I have no clue to prove the claim. Can anyone give me some hints? Thank you in advance!
SKETCH: Use the standard recurrence for the Stirling numbers of the first kind,
$${{n+1}\brack k}=n{n\brack k}+{n\brack{k-1}}\;,\tag{1}$$
to prove it by induction on $n$. (I use the notation $n\brack k$ for your $s_{n,k}$.)
Suppose that
$$\begin{cases} {n\brack k}<{n\brack{k+1}},&\text{if }0\le k<m(n)\\ {n\brack k}>{n\brack{k+1}},&\text{if }m(n)\le k<n\;. \end{cases}$$
If $1\le k<m(n)$, then ${n\brack{k-1}}<{n\brack{k}}<{n\brack{k+1}}$, and
$$\begin{align*} {{n+1}\brack{k}}&=n{n\brack{k}}+{n\brack{k-1}}\\ &<n{n\brack{k+1}}+{n\brack{k}}\\ &={{n+1}\brack{k+1}}\;, \end{align*}$$
so ${{n+1}\brack{k}}<{{n+1}\brack{k+1}}$, and you can easily check that this also holds for $k=0$.

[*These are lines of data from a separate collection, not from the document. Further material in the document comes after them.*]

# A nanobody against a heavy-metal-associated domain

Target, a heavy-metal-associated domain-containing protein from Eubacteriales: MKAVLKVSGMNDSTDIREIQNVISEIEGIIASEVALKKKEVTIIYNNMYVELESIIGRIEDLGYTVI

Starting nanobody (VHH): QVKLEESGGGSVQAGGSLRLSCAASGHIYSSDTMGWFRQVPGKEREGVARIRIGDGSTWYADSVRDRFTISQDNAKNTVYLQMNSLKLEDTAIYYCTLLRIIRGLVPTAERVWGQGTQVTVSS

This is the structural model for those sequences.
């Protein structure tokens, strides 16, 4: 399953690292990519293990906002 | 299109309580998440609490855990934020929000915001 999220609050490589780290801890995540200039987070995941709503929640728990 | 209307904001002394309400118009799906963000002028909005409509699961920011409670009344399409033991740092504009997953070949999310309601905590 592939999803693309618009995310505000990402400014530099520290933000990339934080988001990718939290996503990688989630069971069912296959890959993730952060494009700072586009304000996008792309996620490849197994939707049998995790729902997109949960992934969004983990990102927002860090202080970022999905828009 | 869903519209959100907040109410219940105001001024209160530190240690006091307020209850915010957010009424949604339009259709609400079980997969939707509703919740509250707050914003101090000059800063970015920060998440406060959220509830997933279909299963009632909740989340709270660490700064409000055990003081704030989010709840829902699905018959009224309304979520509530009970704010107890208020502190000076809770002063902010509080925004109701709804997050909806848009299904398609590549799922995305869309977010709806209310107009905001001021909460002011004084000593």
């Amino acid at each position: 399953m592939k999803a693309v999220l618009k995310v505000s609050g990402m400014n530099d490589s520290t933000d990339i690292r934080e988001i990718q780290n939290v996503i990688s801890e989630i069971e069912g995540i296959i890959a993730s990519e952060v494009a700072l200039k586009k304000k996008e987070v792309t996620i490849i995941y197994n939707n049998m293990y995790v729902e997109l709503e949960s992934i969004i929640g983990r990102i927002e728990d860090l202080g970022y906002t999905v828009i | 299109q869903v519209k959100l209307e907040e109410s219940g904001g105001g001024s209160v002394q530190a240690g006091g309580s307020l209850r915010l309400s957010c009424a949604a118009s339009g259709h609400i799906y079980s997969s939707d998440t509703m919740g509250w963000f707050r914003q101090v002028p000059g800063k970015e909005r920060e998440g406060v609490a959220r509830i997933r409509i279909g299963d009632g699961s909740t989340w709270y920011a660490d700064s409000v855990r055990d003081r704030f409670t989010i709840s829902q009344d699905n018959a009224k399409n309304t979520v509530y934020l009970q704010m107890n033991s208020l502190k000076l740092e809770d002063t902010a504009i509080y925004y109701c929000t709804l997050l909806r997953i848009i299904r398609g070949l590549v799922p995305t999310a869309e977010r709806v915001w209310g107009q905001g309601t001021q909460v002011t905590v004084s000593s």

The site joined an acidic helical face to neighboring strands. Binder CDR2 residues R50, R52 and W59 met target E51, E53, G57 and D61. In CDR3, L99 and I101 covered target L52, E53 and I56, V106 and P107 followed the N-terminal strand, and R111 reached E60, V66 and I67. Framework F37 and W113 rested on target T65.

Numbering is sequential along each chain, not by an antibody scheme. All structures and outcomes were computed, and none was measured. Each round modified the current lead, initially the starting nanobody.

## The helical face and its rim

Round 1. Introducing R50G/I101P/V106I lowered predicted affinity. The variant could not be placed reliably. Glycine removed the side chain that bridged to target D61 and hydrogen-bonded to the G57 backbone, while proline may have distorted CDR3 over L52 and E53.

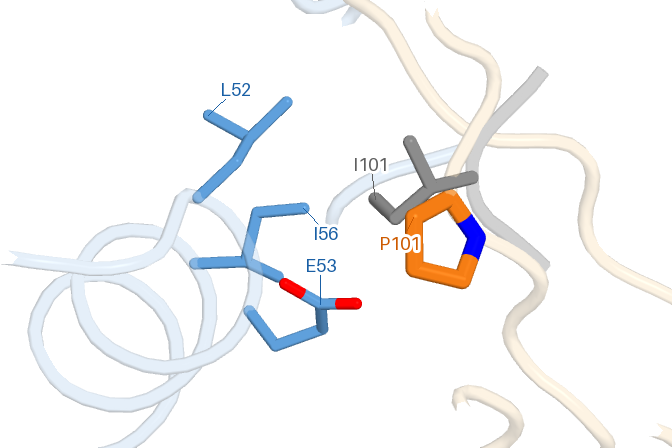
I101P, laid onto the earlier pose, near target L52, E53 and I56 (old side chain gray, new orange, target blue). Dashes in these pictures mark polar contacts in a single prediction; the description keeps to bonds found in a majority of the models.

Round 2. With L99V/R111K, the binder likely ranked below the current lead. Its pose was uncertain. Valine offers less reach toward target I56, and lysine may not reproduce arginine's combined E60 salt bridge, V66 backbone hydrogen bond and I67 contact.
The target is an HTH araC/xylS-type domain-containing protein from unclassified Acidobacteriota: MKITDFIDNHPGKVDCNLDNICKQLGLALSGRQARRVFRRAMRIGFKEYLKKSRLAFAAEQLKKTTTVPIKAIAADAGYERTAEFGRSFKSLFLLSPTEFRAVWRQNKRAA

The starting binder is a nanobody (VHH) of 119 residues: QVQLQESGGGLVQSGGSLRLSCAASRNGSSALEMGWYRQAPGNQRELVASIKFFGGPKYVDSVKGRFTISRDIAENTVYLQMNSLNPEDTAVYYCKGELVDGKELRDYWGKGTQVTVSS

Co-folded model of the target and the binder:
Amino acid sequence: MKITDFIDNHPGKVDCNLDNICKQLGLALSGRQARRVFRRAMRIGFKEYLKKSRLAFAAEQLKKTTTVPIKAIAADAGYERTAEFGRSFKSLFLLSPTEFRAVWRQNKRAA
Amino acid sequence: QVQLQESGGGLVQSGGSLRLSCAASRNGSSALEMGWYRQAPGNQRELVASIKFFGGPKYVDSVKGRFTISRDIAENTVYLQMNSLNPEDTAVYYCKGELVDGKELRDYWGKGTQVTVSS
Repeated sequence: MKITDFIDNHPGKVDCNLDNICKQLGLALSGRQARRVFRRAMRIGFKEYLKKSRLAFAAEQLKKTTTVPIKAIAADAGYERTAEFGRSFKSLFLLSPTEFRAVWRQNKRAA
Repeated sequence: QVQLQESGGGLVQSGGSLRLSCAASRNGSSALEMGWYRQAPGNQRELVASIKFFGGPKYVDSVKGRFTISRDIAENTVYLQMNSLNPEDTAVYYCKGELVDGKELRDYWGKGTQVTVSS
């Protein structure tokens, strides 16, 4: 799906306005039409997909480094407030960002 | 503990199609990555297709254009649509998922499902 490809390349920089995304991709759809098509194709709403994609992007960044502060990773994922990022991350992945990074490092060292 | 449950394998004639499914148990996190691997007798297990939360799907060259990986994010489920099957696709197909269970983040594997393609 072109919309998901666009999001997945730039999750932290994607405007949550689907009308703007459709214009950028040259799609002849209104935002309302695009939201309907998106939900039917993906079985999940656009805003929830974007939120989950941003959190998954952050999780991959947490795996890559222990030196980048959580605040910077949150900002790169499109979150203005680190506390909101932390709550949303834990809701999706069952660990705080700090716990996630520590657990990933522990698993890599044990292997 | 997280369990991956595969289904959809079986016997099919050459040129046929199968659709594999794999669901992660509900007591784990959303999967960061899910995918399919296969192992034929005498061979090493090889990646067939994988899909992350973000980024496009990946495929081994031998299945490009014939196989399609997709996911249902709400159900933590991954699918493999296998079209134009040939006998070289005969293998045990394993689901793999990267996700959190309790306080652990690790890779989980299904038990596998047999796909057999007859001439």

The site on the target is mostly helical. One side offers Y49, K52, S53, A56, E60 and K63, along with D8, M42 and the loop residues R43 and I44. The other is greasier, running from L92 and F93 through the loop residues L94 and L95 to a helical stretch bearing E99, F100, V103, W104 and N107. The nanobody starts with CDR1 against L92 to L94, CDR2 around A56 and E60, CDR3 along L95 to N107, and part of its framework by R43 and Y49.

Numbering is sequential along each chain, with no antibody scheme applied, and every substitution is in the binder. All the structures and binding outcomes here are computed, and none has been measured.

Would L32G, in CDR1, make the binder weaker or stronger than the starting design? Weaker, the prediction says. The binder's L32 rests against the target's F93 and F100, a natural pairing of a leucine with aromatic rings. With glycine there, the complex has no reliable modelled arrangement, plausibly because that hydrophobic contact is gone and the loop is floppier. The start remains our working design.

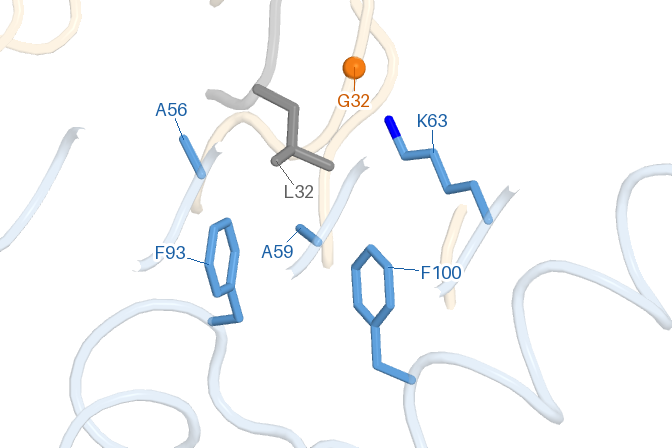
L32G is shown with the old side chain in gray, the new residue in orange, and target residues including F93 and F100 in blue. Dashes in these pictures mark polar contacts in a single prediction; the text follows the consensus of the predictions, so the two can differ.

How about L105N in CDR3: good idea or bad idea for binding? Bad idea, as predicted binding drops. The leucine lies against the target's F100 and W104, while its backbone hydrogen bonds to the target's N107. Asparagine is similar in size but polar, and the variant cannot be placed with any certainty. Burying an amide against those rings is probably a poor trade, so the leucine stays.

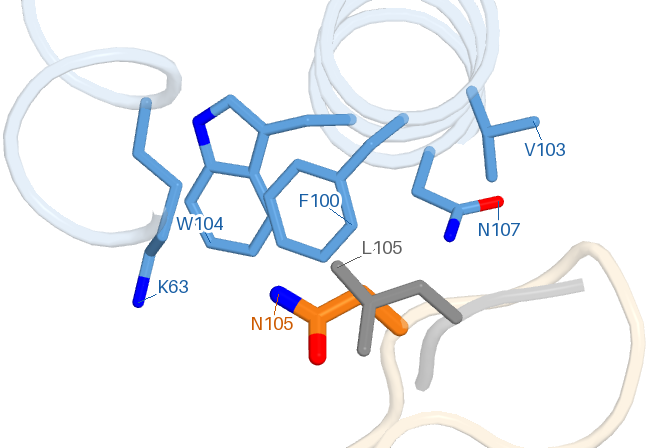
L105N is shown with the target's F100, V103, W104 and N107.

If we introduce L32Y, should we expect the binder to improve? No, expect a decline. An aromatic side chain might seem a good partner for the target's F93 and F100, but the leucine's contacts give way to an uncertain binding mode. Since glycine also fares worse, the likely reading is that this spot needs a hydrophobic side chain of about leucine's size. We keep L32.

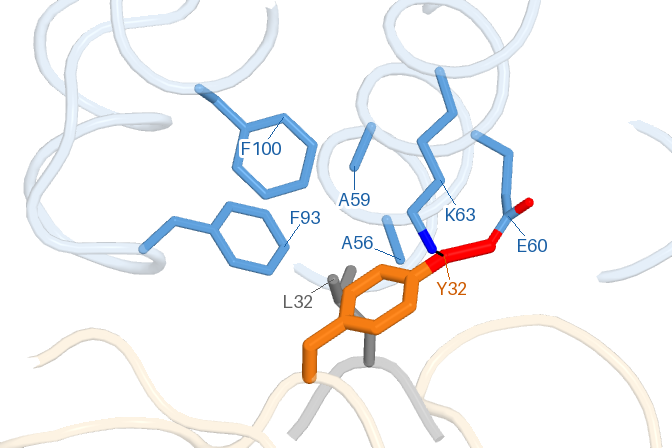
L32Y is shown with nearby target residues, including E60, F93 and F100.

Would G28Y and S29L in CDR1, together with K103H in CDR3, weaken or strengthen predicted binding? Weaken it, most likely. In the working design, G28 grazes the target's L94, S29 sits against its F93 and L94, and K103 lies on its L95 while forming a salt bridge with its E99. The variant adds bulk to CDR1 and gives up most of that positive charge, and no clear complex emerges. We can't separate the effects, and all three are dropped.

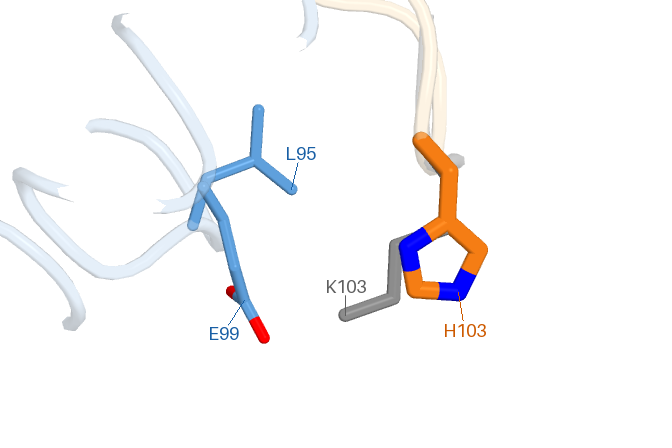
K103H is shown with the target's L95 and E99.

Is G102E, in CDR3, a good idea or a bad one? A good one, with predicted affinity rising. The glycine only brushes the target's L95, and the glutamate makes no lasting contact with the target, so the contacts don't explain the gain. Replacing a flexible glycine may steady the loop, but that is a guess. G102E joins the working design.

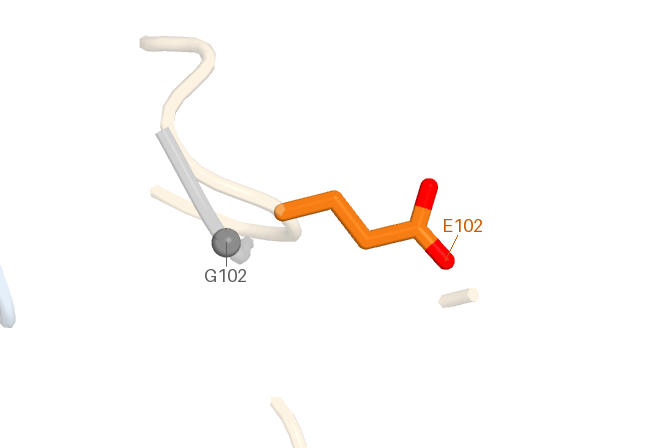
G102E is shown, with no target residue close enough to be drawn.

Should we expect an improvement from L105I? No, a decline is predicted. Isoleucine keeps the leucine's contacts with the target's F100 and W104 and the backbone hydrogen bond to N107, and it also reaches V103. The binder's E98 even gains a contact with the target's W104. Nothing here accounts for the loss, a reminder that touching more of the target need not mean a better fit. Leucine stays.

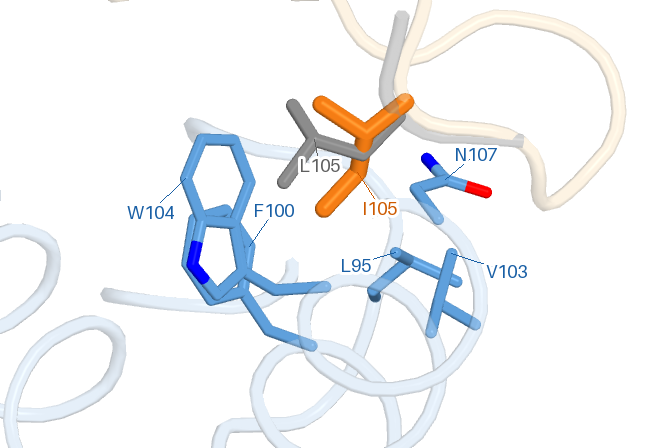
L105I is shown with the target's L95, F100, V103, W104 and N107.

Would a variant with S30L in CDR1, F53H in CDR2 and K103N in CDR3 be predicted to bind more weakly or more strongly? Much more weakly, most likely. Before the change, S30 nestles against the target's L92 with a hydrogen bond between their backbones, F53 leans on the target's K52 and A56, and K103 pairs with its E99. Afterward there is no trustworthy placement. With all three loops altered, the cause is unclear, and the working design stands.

Now make a similar calculation to show that ${{n+1}\brack{k}}>{{n+1}\brack{k+1}}$ when $m(n)<k<n$, and verify that the inequality also holds for $k=n$. At this point you’ll have shown that
$$\begin{cases} {{n+1}\brack k}<{{n+1}\brack{k+1}},&\text{if }0\le k<m(n)\\ {{n+1}\brack k}>{{n+1}\brack{k+1}},&\text{if }m(n)<k<n+1\;. \end{cases}\tag{2}$$
The only two adjacent Stirling numbers for $n+1$ whose order relationship isn’t specified by $(2)$ are ${{n+1}\brack{m(n)}}$ and ${{n+1}\brack{m(n)+1}}$, and how they’re ordered determines what $m(n+1)$ is.